#### [Aim of the exercise]
Using the records below, write out only the lines from the line containing "## Strand 4 and its partner strand" up to and including the line containing "E38L beside the", exactly, with no pictures.

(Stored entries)
§ §

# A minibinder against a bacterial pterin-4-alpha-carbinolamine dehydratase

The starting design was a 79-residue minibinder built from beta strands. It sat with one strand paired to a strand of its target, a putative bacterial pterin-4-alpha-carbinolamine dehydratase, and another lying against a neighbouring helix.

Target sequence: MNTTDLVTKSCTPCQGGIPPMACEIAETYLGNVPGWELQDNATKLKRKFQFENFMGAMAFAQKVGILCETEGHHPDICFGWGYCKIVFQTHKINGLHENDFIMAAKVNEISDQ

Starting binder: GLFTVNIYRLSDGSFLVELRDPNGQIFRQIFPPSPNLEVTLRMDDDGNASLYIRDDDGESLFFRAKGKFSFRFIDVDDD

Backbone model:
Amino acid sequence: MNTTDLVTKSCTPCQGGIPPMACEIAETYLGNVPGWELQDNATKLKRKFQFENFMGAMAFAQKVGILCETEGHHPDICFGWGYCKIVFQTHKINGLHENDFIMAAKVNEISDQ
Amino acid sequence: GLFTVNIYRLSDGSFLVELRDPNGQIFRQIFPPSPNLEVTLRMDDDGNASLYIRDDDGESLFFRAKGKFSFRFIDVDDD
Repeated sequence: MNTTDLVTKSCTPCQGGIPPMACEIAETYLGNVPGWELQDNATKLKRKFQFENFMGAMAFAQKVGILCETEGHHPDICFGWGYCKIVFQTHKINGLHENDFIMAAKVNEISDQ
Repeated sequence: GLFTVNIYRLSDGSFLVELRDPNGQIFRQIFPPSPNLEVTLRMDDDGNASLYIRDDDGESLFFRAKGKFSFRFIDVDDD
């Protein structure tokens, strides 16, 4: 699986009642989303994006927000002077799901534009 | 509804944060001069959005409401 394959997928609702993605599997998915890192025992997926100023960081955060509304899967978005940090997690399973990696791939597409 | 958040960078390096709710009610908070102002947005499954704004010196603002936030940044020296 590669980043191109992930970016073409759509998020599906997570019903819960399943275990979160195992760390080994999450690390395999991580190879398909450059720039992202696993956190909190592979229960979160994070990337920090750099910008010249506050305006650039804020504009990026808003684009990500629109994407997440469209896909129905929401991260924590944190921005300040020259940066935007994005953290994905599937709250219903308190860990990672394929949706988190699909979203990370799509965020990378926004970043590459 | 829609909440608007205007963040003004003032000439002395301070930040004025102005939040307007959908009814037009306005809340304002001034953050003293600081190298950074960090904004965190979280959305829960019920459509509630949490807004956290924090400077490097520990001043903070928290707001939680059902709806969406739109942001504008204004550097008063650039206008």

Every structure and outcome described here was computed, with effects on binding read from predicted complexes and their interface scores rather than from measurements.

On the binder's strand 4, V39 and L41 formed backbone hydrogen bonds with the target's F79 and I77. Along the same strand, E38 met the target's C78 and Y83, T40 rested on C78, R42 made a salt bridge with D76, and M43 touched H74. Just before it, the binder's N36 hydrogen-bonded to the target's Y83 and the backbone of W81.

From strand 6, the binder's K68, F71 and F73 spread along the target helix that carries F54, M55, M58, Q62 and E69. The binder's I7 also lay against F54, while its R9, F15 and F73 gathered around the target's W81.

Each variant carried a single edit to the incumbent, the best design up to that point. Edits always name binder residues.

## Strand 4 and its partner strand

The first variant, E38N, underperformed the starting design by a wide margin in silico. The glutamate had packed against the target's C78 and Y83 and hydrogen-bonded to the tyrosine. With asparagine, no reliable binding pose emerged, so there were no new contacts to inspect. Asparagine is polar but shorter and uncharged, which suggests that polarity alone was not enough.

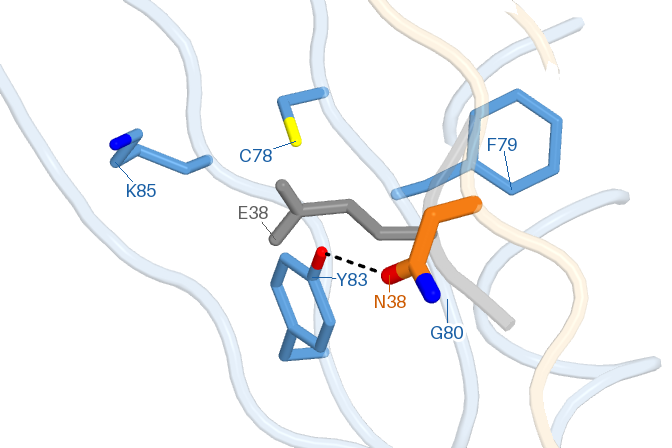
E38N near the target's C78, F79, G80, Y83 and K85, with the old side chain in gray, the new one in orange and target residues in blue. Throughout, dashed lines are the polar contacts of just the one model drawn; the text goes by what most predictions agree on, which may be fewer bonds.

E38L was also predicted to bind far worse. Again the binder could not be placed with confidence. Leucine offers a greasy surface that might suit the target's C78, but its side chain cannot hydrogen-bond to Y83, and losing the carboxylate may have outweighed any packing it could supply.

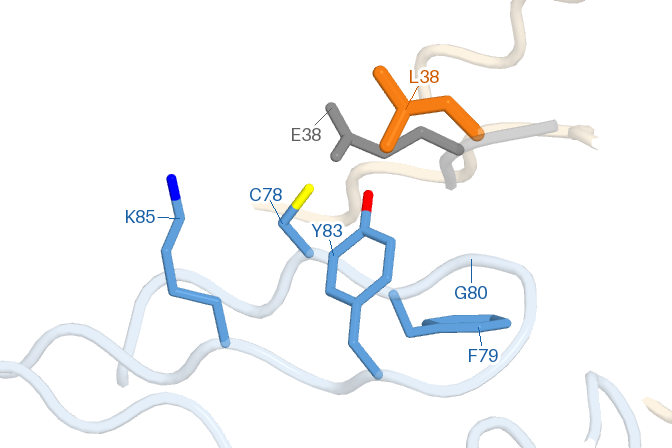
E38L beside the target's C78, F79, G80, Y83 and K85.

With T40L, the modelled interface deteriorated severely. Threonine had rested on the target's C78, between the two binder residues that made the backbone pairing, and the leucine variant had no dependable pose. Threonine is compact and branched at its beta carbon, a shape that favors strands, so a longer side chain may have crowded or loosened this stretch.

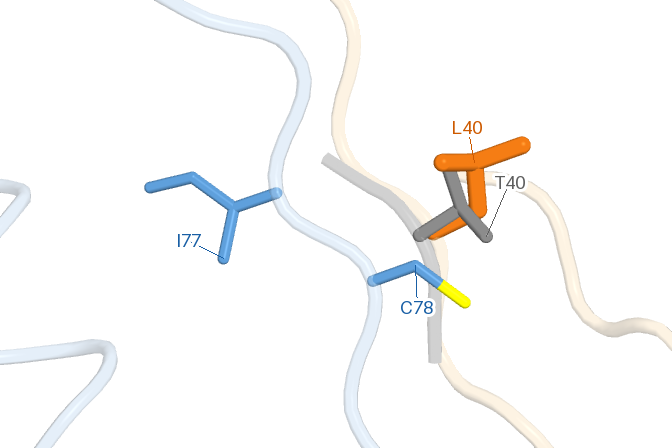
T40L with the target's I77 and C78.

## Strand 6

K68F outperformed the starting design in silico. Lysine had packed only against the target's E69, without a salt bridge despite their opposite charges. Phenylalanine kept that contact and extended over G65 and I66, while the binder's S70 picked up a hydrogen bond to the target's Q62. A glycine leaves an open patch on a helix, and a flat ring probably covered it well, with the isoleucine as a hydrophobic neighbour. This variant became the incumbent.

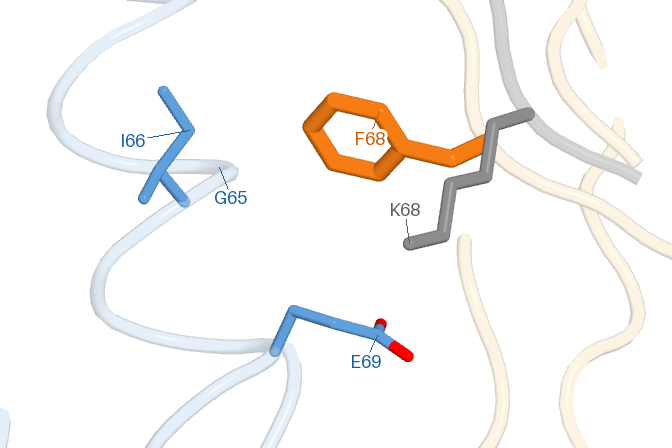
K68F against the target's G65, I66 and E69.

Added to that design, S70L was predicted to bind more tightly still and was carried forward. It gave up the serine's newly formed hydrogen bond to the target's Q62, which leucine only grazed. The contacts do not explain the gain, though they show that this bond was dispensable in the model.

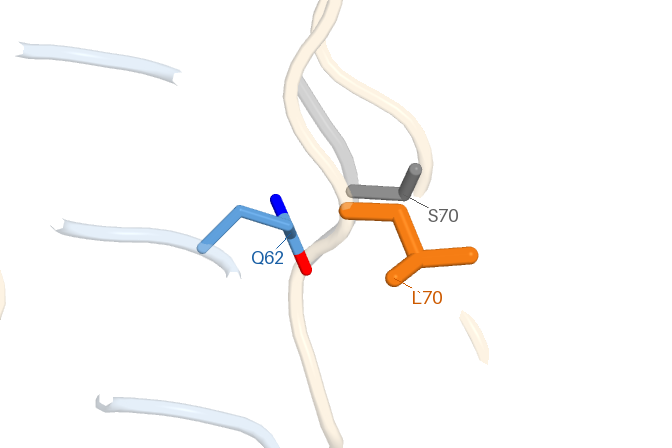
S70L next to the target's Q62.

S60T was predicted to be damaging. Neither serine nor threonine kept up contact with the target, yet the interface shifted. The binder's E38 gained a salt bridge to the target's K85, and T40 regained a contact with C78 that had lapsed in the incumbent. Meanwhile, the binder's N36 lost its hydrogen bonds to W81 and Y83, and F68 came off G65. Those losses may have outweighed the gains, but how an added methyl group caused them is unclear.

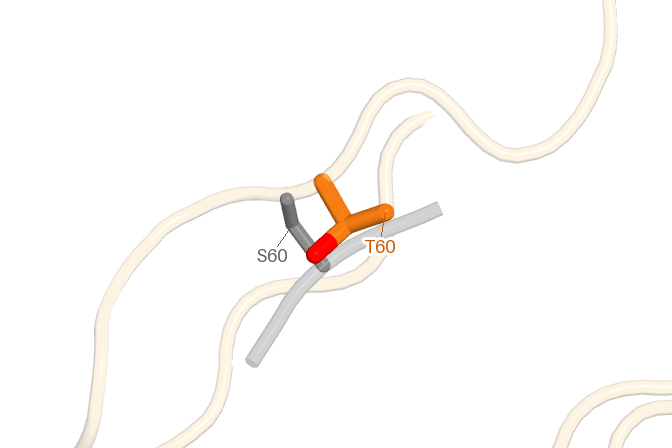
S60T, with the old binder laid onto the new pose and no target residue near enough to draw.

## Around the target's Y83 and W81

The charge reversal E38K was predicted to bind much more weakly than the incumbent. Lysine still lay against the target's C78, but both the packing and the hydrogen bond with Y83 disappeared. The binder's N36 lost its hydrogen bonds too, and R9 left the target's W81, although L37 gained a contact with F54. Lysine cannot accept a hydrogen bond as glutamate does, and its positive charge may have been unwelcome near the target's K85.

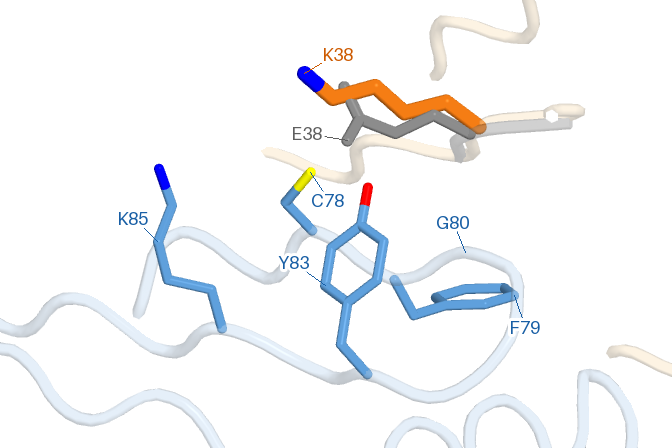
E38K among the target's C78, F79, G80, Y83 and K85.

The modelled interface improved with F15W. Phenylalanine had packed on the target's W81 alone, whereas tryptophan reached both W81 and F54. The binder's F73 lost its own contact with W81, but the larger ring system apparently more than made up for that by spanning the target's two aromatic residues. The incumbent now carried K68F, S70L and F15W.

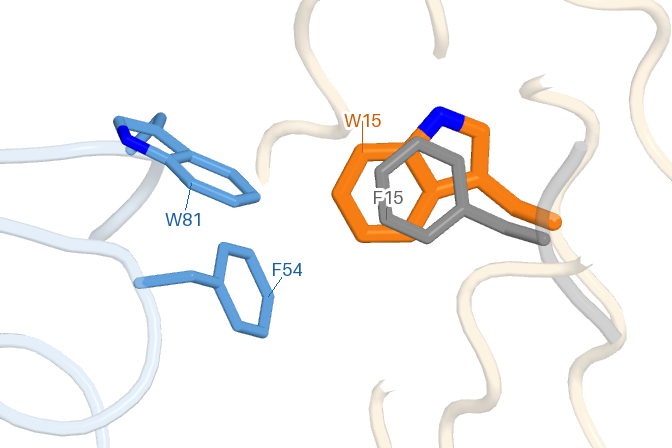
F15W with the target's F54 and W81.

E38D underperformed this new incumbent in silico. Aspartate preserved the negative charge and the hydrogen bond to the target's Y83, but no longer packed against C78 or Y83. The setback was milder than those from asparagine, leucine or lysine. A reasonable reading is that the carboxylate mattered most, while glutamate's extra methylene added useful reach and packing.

§ §

#### [Exercise result]
## Strand 4 and its partner strand

The first variant, E38N, underperformed the starting design by a wide margin in silico. The glutamate had packed against the target's C78 and Y83 and hydrogen-bonded to the tyrosine. With asparagine, no reliable binding pose emerged, so there were no new contacts to inspect. Asparagine is polar but shorter and uncharged, which suggests that polarity alone was not enough.

E38N near the target's C78, F79, G80, Y83 and K85, with the old side chain in gray, the new one in orange and target residues in blue. Throughout, dashed lines are the polar contacts of just the one model drawn; the text goes by what most predictions agree on, which may be fewer bonds.

E38L was also predicted to bind far worse. Again the binder could not be placed with confidence. Leucine offers a greasy surface that might suit the target's C78, but its side chain cannot hydrogen-bond to Y83, and losing the carboxylate may have outweighed any packing it could supply.

E38L beside the target's C78, F79, G80, Y83 and K85.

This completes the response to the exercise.